Start of Data to process

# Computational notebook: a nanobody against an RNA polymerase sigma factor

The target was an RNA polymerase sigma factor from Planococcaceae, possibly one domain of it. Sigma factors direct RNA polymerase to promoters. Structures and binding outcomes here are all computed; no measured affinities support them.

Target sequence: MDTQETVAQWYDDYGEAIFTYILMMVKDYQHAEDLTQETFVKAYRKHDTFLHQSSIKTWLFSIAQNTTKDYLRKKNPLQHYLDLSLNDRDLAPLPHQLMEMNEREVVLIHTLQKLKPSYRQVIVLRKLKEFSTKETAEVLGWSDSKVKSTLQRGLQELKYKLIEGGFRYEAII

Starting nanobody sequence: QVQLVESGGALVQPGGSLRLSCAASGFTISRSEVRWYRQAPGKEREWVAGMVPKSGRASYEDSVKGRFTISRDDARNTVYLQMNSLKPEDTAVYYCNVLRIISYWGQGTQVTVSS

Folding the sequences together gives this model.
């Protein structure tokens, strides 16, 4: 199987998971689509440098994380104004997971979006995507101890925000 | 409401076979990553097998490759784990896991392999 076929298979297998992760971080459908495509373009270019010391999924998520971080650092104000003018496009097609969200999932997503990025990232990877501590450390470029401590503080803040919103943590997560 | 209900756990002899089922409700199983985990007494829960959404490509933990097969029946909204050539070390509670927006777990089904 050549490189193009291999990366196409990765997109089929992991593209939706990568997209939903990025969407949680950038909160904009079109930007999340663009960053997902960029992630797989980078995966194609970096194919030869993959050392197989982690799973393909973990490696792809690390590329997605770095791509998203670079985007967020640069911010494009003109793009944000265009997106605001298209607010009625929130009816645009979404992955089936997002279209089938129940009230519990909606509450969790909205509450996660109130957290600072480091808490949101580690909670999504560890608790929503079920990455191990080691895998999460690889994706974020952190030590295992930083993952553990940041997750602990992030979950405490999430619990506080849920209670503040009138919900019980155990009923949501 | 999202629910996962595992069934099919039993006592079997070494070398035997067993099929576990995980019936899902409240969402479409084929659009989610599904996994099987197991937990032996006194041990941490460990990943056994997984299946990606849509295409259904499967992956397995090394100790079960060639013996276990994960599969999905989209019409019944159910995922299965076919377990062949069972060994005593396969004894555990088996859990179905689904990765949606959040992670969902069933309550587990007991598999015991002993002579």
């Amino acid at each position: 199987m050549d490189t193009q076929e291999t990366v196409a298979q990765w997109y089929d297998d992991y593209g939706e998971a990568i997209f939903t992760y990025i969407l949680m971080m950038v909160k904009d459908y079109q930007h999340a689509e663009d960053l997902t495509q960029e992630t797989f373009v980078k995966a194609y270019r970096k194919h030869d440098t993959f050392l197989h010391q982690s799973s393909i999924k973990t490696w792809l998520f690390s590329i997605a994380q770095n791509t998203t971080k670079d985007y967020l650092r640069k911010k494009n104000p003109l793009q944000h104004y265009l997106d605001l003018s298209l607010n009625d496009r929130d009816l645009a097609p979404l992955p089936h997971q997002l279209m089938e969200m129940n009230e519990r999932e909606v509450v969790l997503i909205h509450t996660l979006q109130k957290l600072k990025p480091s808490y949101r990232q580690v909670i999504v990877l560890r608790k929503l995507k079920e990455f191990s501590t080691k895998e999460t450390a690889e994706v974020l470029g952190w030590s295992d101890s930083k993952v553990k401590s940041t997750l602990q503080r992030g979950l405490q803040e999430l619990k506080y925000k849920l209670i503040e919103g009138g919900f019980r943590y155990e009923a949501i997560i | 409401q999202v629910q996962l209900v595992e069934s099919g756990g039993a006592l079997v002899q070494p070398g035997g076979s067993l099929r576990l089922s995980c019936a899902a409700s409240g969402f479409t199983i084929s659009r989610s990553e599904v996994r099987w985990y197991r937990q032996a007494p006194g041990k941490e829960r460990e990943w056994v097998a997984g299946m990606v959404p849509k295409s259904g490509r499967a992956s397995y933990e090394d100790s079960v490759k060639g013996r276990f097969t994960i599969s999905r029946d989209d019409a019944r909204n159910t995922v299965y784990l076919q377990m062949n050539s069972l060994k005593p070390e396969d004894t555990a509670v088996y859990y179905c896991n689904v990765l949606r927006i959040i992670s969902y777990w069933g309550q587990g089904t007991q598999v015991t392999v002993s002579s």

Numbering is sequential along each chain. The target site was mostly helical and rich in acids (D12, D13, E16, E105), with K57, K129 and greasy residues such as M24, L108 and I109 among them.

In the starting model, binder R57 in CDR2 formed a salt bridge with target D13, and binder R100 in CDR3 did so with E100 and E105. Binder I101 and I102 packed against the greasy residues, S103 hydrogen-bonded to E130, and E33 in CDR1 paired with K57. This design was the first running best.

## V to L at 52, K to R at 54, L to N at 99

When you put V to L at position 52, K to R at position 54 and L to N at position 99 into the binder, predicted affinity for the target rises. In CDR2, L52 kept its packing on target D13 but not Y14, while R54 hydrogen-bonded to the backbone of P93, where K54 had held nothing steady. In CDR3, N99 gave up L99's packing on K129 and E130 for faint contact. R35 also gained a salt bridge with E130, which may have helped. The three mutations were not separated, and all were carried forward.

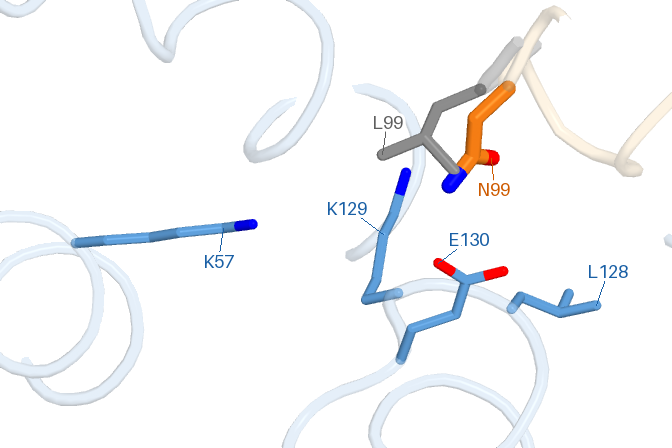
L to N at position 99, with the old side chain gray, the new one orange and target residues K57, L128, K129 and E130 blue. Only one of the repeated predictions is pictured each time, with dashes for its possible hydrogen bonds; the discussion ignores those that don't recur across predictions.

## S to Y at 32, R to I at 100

End of Data to process

Each line above must be set down exactly, though no picture should be carried over.

Output of the task:
# Computational notebook: a nanobody against an RNA polymerase sigma factor

The target was an RNA polymerase sigma factor from Planococcaceae, possibly one domain of it. Sigma factors direct RNA polymerase to promoters. Structures and binding outcomes here are all computed; no measured affinities support them.

Target sequence: MDTQETVAQWYDDYGEAIFTYILMMVKDYQHAEDLTQETFVKAYRKHDTFLHQSSIKTWLFSIAQNTTKDYLRKKNPLQHYLDLSLNDRDLAPLPHQLMEMNEREVVLIHTLQKLKPSYRQVIVLRKLKEFSTKETAEVLGWSDSKVKSTLQRGLQELKYKLIEGGFRYEAII

Starting nanobody sequence: QVQLVESGGALVQPGGSLRLSCAASGFTISRSEVRWYRQAPGKEREWVAGMVPKSGRASYEDSVKGRFTISRDDARNTVYLQMNSLKPEDTAVYYCNVLRIISYWGQGTQVTVSS

Folding the sequences together gives this model.
């Protein structure tokens, strides 16, 4: 199987998971689509440098994380104004997971979006995507101890925000 | 409401076979990553097998490759784990896991392999 076929298979297998992760971080459908495509373009270019010391999924998520971080650092104000003018496009097609969200999932997503990025990232990877501590450390470029401590503080803040919103943590997560 | 209900756990002899089922409700199983985990007494829960959404490509933990097969029946909204050539070390509670927006777990089904 050549490189193009291999990366196409990765997109089929992991593209939706990568997209939903990025969407949680950038909160904009079109930007999340663009960053997902960029992630797989980078995966194609970096194919030869993959050392197989982690799973393909973990490696792809690390590329997605770095791509998203670079985007967020640069911010494009003109793009944000265009997106605001298209607010009625929130009816645009979404992955089936997002279209089938129940009230519990909606509450969790909205509450996660109130957290600072480091808490949101580690909670999504560890608790929503079920990455191990080691895998999460690889994706974020952190030590295992930083993952553990940041997750602990992030979950405490999430619990506080849920209670503040009138919900019980155990009923949501 | 999202629910996962595992069934099919039993006592079997070494070398035997067993099929576990995980019936899902409240969402479409084929659009989610599904996994099987197991937990032996006194041990941490460990990943056994997984299946990606849509295409259904499967992956397995090394100790079960060639013996276990994960599969999905989209019409019944159910995922299965076919377990062949069972060994005593396969004894555990088996859990179905689904990765949606959040992670969902069933309550587990007991598999015991002993002579």
């Amino acid at each position: 199987m050549d490189t193009q076929e291999t990366v196409a298979q990765w997109y089929d297998d992991y593209g939706e998971a990568i997209f939903t992760y990025i969407l949680m971080m950038v909160k904009d459908y079109q930007h999340a689509e663009d960053l997902t495509q960029e992630t797989f373009v980078k995966a194609y270019r970096k194919h030869d440098t993959f050392l197989h010391q982690s799973s393909i999924k973990t490696w792809l998520f690390s590329i997605a994380q770095n791509t998203t971080k670079d985007y967020l650092r640069k911010k494009n104000p003109l793009q944000h104004y265009l997106d605001l003018s298209l607010n009625d496009r929130d009816l645009a097609p979404l992955p089936h997971q997002l279209m089938e969200m129940n009230e519990r999932e909606v509450v969790l997503i909205h509450t996660l979006q109130k957290l600072k990025p480091s808490y949101r990232q580690v909670i999504v990877l560890r608790k929503l995507k079920e990455f191990s501590t080691k895998e999460t450390a690889e994706v974020l470029g952190w030590s295992d101890s930083k993952v553990k401590s940041t997750l602990q503080r992030g979950l405490q803040e999430l619990k506080y925000k849920l209670i503040e919103g009138g919900f019980r943590y155990e009923a949501i997560i | 409401q999202v629910q996962l209900v595992e069934s099919g756990g039993a006592l079997v002899q070494p070398g035997g076979s067993l099929r576990l089922s995980c019936a899902a409700s409240g969402f479409t199983i084929s659009r989610s990553e599904v996994r099987w985990y197991r937990q032996a007494p006194g041990k941490e829960r460990e990943w056994v097998a997984g299946m990606v959404p849509k295409s259904g490509r499967a992956s397995y933990e090394d100790s079960v490759k060639g013996r276990f097969t994960i599969s999905r029946d989209d019409a019944r909204n159910t995922v299965y784990l076919q377990m062949n050539s069972l060994k005593p070390e396969d004894t555990a509670v088996y859990y179905c896991n689904v990765l949606r927006i959040i992670s969902y777990w069933g309550q587990g089904t007991q598999v015991t392999v002993s002579s």

Numbering is sequential along each chain. The target site was mostly helical and rich in acids (D12, D13, E16, E105), with K57, K129 and greasy residues such as M24, L108 and I109 among them.

In the starting model, binder R57 in CDR2 formed a salt bridge with target D13, and binder R100 in CDR3 did so with E100 and E105. Binder I101 and I102 packed against the greasy residues, S103 hydrogen-bonded to E130, and E33 in CDR1 paired with K57. This design was the first running best.

## V to L at 52, K to R at 54, L to N at 99

When you put V to L at position 52, K to R at position 54 and L to N at position 99 into the binder, predicted affinity for the target rises. In CDR2, L52 kept its packing on target D13 but not Y14, while R54 hydrogen-bonded to the backbone of P93, where K54 had held nothing steady. In CDR3, N99 gave up L99's packing on K129 and E130 for faint contact. R35 also gained a salt bridge with E130, which may have helped. The three mutations were not separated, and all were carried forward.

L to N at position 99, with the old side chain gray, the new one orange and target residues K57, L128, K129 and E130 blue. Only one of the repeated predictions is pictured each time, with dashes for its possible hydrogen bonds; the discussion ignores those that don't recur across predictions.

## S to Y at 32, R to I at 100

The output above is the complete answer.